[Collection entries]
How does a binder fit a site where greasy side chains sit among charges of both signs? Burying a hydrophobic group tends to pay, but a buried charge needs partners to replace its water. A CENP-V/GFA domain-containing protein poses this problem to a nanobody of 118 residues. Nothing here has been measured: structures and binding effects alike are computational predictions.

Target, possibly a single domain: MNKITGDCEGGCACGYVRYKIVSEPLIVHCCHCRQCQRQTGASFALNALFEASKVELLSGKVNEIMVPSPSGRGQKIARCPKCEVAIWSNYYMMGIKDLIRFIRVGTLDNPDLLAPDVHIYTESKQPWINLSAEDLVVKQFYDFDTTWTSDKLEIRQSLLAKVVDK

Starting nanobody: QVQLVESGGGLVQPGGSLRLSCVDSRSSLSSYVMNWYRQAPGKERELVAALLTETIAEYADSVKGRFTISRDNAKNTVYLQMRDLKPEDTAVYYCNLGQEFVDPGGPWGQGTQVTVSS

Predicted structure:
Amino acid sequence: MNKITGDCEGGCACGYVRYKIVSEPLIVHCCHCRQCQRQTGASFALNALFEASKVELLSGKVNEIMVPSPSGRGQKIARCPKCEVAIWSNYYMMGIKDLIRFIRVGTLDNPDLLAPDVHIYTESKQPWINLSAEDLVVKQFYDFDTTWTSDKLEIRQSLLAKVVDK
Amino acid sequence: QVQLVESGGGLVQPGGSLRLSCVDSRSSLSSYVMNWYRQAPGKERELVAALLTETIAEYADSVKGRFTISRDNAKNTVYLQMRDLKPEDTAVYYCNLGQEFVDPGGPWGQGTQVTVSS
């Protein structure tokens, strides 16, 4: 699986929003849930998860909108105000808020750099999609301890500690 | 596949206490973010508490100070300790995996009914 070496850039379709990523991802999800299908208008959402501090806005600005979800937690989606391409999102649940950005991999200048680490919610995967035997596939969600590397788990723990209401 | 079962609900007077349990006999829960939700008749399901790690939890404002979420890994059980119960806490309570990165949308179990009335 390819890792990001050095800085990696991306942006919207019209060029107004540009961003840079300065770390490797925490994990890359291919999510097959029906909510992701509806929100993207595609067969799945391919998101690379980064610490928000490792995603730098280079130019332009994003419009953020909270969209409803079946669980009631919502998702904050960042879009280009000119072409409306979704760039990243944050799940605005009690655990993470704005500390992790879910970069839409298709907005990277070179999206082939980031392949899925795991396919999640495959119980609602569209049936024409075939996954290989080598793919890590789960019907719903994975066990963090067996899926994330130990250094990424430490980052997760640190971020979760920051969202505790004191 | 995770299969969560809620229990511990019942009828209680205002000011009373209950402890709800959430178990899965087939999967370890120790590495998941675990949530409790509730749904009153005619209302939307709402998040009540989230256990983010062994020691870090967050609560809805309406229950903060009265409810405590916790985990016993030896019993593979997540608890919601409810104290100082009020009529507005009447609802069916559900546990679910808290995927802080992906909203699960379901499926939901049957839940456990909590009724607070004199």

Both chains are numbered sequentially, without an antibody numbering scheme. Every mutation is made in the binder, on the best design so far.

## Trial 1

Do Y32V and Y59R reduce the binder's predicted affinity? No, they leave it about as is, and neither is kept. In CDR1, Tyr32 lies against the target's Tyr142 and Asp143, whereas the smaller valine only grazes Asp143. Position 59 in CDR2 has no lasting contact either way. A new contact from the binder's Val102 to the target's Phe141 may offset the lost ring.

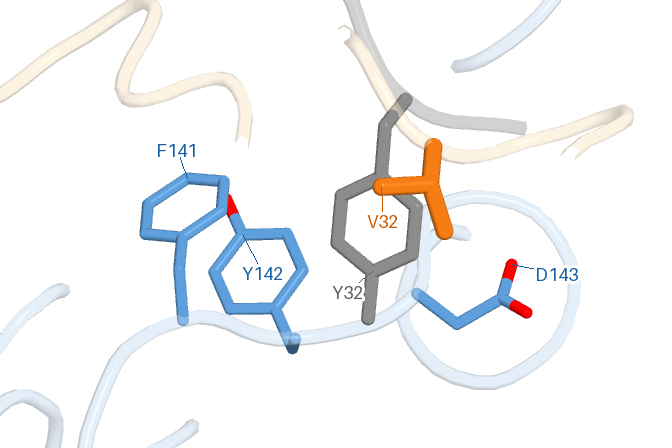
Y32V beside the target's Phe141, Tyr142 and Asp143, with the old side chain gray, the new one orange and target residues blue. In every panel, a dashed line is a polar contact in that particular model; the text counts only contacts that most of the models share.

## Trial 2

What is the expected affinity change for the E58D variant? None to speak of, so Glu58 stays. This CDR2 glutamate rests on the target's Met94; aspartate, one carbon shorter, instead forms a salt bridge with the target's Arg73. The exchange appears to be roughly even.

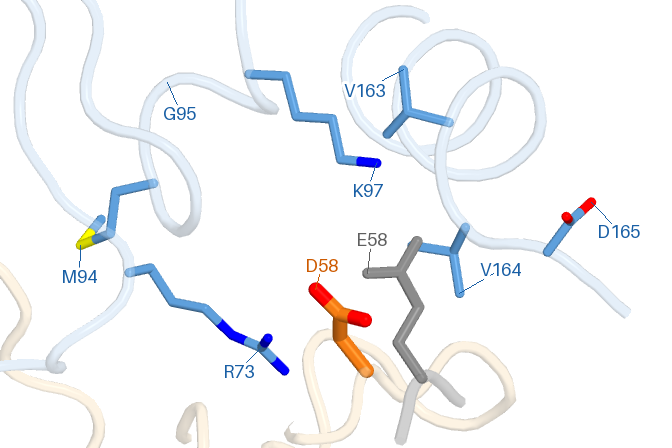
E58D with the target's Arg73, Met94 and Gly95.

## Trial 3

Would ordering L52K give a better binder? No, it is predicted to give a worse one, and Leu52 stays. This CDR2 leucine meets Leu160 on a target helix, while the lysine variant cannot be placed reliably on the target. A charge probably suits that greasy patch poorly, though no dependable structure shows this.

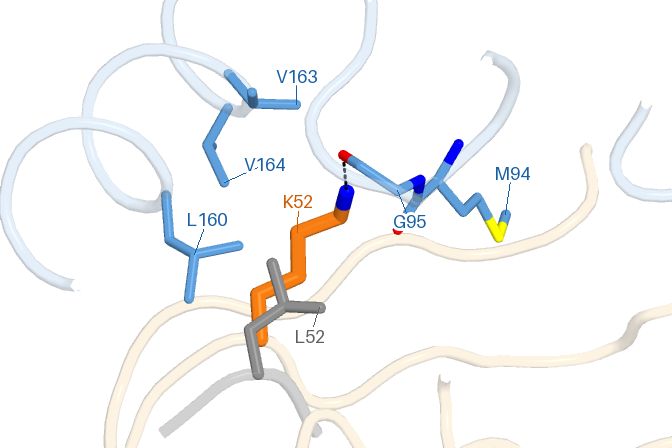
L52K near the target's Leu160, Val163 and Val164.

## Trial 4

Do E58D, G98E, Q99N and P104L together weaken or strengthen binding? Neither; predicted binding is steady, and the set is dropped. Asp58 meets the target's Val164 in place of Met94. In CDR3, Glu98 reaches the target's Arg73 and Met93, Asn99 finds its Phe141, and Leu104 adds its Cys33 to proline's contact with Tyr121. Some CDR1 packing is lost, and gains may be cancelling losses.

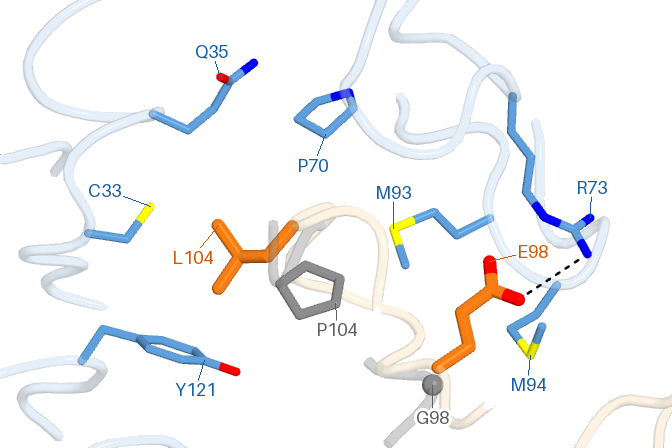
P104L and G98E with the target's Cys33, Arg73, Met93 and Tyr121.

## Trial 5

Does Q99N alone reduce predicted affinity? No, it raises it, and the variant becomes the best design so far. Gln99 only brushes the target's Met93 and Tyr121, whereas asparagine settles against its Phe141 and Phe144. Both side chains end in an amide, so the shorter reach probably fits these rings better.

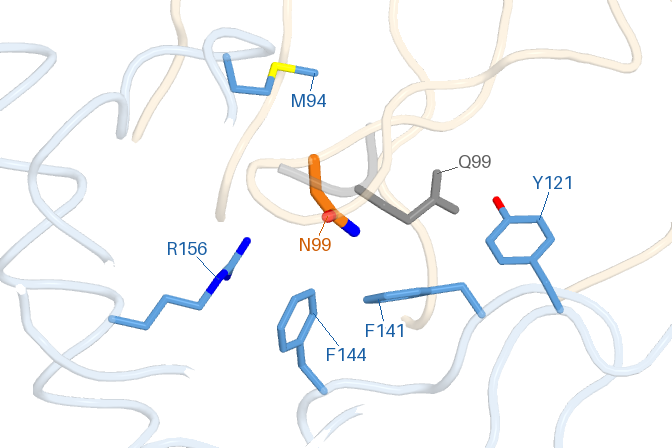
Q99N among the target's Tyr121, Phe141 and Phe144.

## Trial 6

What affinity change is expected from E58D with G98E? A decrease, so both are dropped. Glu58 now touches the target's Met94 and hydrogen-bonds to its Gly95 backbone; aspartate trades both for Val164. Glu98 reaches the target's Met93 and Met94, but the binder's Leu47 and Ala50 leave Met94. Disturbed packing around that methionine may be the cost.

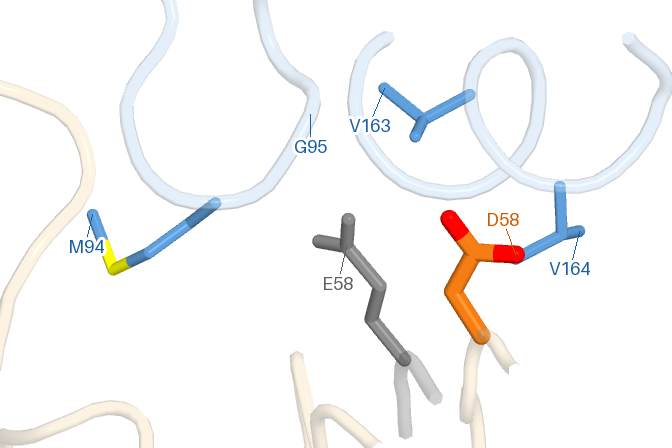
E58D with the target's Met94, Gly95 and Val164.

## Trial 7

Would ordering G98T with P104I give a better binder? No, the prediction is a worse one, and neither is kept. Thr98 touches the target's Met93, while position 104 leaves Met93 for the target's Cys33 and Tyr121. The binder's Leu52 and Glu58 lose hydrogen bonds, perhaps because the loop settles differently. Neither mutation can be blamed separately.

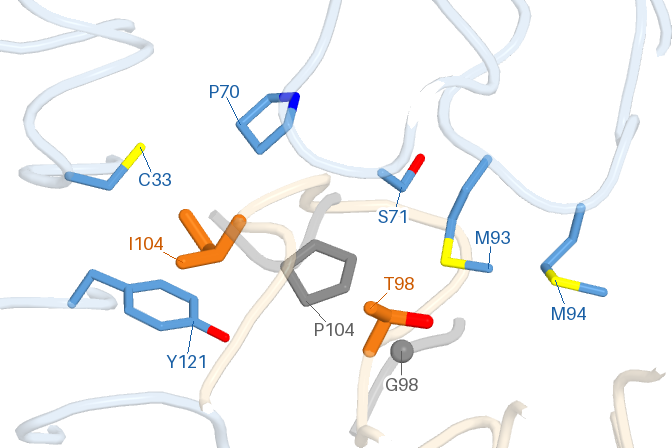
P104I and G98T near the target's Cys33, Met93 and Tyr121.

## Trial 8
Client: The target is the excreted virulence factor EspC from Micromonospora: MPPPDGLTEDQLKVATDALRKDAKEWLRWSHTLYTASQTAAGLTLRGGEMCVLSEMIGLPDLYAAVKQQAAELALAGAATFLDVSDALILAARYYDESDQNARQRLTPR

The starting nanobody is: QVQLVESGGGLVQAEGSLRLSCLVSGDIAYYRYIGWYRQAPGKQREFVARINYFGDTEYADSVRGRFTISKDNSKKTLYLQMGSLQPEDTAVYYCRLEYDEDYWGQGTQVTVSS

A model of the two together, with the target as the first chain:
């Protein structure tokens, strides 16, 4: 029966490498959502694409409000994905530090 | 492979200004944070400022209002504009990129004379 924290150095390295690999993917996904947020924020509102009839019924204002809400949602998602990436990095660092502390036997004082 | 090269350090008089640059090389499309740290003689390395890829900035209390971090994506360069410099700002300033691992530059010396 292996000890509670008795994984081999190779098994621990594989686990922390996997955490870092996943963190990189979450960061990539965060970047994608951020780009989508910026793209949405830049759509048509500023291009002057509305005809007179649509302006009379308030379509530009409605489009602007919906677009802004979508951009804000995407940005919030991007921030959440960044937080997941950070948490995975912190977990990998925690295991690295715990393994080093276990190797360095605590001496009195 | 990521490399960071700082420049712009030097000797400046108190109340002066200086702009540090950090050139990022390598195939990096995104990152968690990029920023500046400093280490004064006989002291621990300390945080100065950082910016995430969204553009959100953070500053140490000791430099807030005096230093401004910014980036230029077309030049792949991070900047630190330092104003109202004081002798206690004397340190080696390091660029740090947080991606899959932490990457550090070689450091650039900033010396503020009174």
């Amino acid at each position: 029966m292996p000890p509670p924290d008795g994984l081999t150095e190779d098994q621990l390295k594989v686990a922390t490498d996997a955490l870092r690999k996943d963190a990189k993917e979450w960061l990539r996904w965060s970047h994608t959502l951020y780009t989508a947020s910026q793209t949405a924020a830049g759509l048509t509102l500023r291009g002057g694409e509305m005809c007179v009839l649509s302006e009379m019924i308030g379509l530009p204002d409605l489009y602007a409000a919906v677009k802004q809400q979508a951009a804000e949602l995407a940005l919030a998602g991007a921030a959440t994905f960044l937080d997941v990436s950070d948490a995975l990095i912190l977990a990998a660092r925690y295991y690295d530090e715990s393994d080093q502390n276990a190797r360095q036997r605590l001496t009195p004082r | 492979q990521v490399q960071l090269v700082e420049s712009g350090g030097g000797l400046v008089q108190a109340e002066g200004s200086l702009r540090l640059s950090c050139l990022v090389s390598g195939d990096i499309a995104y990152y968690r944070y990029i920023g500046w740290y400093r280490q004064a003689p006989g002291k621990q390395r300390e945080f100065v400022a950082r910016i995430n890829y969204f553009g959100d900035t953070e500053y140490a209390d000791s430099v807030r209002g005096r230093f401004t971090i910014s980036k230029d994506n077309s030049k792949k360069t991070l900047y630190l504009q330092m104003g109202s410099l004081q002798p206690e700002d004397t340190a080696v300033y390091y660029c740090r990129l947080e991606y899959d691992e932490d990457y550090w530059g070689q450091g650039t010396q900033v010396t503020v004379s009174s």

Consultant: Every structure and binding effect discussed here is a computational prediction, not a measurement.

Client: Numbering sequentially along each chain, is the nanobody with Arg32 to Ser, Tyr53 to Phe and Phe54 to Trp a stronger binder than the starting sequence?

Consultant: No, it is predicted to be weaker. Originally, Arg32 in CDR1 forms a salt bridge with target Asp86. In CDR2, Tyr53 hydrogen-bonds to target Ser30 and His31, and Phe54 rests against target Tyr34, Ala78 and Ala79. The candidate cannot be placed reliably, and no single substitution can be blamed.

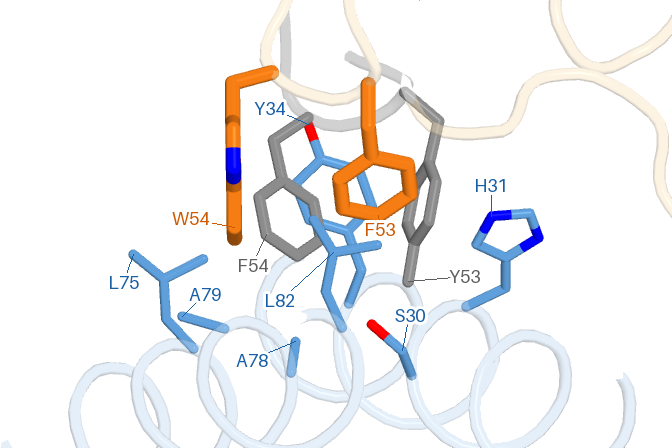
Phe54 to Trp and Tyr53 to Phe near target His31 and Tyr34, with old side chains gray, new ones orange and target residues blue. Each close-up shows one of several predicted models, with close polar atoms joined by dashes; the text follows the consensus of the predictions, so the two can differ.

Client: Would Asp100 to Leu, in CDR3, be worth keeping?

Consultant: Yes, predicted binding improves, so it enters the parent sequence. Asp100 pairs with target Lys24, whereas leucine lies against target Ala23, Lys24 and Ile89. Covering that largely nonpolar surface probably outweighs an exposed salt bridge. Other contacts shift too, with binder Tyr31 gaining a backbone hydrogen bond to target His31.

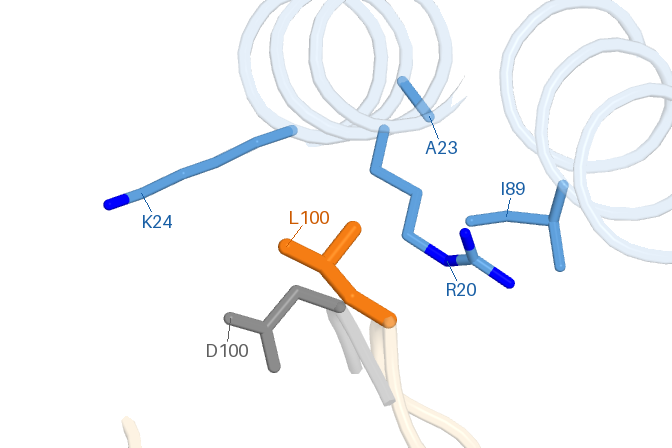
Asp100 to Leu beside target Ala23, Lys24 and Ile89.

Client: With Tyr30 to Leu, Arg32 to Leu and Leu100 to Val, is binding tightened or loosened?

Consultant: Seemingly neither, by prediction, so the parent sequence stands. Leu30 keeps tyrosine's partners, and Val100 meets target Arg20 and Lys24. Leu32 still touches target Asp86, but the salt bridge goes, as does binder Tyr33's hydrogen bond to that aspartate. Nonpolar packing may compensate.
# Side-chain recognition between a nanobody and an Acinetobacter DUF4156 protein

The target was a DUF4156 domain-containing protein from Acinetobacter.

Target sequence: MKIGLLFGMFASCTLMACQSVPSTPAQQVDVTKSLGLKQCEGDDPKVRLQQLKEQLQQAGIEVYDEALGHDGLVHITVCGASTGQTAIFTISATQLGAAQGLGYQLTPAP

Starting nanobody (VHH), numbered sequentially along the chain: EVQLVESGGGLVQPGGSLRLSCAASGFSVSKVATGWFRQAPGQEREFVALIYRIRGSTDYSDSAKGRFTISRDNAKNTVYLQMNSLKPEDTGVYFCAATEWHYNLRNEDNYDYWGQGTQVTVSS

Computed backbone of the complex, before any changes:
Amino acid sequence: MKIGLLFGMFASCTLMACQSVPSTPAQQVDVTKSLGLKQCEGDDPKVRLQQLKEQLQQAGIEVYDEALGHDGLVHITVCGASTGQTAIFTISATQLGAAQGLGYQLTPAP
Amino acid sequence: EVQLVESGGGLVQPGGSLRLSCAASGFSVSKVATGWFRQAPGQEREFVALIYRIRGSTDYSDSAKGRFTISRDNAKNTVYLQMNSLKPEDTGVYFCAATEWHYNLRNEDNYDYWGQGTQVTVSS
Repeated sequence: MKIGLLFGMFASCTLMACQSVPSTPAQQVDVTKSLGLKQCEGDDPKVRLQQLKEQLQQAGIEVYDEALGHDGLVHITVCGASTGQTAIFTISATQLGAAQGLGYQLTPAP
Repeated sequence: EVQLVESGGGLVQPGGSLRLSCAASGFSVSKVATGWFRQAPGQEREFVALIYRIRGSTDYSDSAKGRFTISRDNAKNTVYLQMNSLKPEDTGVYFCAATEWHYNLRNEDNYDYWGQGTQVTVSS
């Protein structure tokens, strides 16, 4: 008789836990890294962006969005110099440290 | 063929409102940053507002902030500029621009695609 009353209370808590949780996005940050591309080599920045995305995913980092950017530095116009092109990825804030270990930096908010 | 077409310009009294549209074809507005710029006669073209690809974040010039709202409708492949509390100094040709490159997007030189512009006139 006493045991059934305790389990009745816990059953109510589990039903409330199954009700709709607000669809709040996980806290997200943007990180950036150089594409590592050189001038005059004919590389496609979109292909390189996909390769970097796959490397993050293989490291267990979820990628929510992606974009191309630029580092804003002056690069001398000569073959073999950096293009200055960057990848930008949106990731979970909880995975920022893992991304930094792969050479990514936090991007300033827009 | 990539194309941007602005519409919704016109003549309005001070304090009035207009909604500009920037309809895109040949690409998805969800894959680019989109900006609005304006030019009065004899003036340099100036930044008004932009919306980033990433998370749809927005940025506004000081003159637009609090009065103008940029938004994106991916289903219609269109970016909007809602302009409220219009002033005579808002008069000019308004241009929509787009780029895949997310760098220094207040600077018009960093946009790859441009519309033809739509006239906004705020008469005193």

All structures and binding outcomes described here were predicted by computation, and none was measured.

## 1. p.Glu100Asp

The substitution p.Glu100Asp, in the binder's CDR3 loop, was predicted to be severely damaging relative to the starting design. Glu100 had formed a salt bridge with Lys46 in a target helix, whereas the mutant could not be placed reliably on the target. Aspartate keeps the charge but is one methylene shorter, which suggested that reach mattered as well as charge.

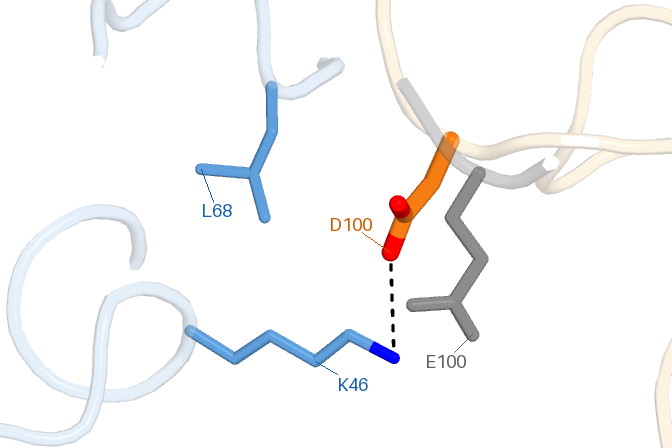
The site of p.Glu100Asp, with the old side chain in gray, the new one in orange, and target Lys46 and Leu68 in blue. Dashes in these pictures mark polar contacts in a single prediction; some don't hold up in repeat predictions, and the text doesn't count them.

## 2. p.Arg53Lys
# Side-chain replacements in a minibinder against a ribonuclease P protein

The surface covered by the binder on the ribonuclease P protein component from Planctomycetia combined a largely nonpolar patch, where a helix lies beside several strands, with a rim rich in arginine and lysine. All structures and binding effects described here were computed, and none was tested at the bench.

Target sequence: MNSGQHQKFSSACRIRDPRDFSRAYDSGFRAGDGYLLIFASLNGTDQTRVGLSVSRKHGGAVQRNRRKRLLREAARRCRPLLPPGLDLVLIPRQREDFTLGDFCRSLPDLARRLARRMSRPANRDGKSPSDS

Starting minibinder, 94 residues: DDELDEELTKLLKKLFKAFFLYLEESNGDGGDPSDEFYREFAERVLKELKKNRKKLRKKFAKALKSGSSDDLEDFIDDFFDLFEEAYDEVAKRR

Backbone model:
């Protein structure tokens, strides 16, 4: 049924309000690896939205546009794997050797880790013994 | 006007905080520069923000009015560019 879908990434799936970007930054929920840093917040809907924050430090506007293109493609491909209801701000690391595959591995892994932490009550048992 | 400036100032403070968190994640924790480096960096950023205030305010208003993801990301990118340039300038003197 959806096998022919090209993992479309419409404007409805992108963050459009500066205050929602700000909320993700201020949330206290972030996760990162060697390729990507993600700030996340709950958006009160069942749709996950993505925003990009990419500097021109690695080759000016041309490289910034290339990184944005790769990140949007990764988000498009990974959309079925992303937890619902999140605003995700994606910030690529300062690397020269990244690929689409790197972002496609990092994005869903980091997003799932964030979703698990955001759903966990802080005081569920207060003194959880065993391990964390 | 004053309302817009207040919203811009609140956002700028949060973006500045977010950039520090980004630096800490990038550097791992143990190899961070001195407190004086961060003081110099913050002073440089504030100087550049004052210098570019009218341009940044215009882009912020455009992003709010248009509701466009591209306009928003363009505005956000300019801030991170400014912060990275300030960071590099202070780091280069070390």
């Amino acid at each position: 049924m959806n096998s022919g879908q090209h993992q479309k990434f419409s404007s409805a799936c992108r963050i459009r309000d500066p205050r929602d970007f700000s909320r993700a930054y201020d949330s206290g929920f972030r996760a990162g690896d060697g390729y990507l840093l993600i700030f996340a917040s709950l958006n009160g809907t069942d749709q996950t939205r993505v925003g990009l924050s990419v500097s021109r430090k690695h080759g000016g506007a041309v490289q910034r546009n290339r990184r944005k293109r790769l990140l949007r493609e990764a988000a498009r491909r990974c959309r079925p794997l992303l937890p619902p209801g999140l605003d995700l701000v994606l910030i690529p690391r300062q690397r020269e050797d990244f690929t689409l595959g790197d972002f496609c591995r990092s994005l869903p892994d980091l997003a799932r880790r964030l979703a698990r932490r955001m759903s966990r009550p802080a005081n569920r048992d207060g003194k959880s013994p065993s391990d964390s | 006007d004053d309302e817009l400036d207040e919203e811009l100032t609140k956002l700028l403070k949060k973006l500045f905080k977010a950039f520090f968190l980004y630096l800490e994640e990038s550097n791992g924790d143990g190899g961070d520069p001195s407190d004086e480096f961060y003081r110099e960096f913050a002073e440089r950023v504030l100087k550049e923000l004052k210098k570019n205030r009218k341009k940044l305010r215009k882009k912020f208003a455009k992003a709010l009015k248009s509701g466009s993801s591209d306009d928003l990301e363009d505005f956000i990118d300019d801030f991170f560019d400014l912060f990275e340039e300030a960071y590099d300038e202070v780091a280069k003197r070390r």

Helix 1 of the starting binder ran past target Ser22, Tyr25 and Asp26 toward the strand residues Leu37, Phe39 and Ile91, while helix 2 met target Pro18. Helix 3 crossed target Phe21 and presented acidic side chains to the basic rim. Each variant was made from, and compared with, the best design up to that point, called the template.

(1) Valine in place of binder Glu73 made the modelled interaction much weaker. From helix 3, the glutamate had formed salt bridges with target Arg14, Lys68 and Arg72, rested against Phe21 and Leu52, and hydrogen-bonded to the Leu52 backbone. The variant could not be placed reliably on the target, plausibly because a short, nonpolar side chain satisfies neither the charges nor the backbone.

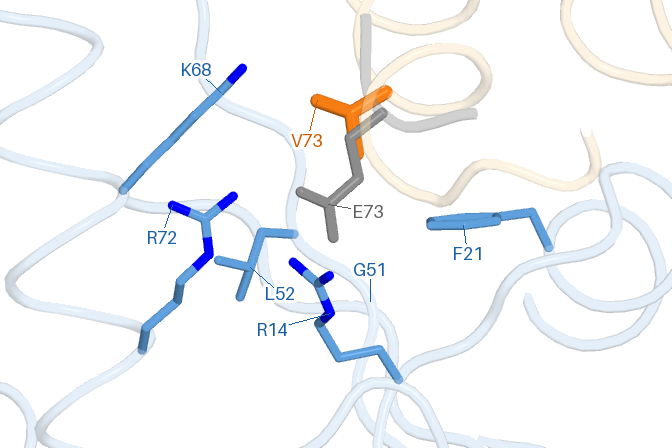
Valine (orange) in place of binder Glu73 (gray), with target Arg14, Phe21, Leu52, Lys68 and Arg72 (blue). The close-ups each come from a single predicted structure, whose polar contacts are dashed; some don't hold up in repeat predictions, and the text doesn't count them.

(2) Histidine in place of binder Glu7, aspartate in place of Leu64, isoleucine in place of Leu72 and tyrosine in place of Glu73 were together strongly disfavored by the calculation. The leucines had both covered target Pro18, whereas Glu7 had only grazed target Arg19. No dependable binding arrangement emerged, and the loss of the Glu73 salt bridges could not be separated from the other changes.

TO DO: Wherever the string "computational" appears in the entries, copy that line.

ANSWER BOX:
How does a binder fit a site where greasy side chains sit among charges of both signs? Burying a hydrophobic group tends to pay, but a buried charge needs partners to replace its water. A CENP-V/GFA domain-containing protein poses this problem to a nanobody of 118 residues. Nothing here has been measured: structures and binding effects alike are computational predictions.
Consultant: Every structure and binding effect discussed here is a computational prediction, not a measurement.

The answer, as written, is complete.